<<<<

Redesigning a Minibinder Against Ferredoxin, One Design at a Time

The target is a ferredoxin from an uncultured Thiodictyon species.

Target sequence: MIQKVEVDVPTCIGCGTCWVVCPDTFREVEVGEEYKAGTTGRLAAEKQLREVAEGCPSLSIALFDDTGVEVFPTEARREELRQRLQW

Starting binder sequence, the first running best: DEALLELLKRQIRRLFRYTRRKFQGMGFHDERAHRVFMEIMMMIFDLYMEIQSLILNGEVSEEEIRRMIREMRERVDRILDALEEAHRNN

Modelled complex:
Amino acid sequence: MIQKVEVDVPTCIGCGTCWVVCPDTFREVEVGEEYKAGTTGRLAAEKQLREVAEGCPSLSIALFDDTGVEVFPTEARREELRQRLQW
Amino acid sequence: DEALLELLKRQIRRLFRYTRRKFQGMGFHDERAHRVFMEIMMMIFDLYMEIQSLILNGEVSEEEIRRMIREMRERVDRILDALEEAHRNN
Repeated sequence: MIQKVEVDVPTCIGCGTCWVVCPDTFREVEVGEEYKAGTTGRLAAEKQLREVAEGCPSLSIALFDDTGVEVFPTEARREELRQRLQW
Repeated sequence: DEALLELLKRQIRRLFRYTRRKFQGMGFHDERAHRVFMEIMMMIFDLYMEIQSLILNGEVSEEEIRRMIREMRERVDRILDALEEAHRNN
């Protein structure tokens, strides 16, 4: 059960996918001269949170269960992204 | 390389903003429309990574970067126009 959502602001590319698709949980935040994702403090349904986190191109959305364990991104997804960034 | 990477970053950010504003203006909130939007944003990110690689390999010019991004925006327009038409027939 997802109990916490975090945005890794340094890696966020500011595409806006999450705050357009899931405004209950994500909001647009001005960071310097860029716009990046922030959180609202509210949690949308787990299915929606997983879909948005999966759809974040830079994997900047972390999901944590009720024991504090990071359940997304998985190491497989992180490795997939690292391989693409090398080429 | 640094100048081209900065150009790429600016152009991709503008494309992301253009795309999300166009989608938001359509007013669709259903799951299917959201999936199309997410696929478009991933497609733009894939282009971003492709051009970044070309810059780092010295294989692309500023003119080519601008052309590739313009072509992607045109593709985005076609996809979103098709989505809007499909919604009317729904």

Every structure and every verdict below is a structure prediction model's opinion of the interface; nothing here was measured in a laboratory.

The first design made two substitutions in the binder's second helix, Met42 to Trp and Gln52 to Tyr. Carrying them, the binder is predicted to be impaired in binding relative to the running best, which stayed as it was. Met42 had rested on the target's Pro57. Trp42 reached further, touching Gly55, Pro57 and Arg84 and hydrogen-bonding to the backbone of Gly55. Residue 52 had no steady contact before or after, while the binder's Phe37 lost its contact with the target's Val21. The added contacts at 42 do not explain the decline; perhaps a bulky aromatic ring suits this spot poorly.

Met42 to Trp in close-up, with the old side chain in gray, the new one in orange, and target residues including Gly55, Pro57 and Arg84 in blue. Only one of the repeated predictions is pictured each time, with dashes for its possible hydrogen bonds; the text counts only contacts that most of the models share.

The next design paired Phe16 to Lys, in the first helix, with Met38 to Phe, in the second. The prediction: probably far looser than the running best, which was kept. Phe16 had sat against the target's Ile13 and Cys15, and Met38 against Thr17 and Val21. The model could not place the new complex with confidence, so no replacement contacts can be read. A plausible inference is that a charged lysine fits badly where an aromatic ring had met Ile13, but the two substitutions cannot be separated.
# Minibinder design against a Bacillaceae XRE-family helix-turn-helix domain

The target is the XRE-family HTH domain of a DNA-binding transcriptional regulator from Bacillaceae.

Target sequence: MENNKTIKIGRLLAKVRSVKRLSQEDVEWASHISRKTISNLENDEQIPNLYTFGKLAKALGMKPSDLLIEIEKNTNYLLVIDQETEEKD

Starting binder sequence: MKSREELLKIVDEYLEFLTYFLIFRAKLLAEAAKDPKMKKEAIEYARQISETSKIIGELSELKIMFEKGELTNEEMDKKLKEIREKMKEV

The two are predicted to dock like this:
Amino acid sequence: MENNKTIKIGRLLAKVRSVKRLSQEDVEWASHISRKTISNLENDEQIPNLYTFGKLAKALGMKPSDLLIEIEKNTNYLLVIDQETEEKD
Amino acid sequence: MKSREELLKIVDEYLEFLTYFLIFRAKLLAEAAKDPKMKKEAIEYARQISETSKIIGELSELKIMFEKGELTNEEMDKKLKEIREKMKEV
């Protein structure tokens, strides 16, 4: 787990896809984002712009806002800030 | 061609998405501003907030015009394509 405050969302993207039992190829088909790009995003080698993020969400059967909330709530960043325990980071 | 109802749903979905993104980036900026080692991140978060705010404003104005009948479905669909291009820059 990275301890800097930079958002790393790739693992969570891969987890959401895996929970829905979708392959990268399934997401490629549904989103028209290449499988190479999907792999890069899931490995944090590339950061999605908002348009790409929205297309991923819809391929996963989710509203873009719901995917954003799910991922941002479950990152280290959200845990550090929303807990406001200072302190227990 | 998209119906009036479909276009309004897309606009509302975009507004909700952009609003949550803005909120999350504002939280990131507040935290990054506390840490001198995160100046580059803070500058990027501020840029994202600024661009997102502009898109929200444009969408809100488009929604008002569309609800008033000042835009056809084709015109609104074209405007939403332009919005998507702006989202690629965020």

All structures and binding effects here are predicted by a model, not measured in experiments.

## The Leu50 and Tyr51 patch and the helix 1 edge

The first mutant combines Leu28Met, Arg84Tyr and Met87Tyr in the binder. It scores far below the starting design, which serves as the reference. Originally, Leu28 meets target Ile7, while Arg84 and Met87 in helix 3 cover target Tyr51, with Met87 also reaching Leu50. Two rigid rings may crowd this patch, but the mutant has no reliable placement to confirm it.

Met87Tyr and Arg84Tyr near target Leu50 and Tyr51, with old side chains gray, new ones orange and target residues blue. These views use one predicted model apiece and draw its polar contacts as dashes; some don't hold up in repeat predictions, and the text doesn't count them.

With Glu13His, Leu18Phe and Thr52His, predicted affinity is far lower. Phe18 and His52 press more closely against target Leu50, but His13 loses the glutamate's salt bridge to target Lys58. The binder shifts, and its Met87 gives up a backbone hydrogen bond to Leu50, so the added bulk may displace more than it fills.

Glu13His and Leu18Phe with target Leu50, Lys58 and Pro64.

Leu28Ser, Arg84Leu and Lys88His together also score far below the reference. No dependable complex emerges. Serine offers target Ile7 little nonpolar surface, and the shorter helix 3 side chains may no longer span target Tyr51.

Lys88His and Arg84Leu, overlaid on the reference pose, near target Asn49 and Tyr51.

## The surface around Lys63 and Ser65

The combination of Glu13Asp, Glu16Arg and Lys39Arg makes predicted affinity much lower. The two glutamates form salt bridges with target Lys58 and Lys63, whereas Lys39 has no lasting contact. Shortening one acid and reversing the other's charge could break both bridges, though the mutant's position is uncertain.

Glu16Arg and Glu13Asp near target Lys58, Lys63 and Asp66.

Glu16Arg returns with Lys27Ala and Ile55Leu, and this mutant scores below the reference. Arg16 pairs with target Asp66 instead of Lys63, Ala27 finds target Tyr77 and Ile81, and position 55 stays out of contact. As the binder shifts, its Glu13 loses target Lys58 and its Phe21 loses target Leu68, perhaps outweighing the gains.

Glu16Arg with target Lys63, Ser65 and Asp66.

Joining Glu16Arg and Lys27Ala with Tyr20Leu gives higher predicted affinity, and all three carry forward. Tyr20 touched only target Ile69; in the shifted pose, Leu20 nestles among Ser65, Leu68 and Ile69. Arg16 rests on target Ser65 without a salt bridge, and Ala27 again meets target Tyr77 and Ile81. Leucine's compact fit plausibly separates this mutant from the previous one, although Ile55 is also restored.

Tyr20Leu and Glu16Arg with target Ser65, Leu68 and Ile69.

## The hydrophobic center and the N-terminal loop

>>>>

(Task statement): Would you output, from the records above, exactly the run of lines that starts at the line containing "All structures and" and ends at the line containing "## The Leu50", and only that run?

(Solution to this exercise):
All structures and binding effects here are predicted by a model, not measured in experiments.

## The Leu50 and Tyr51 patch and the helix 1 edge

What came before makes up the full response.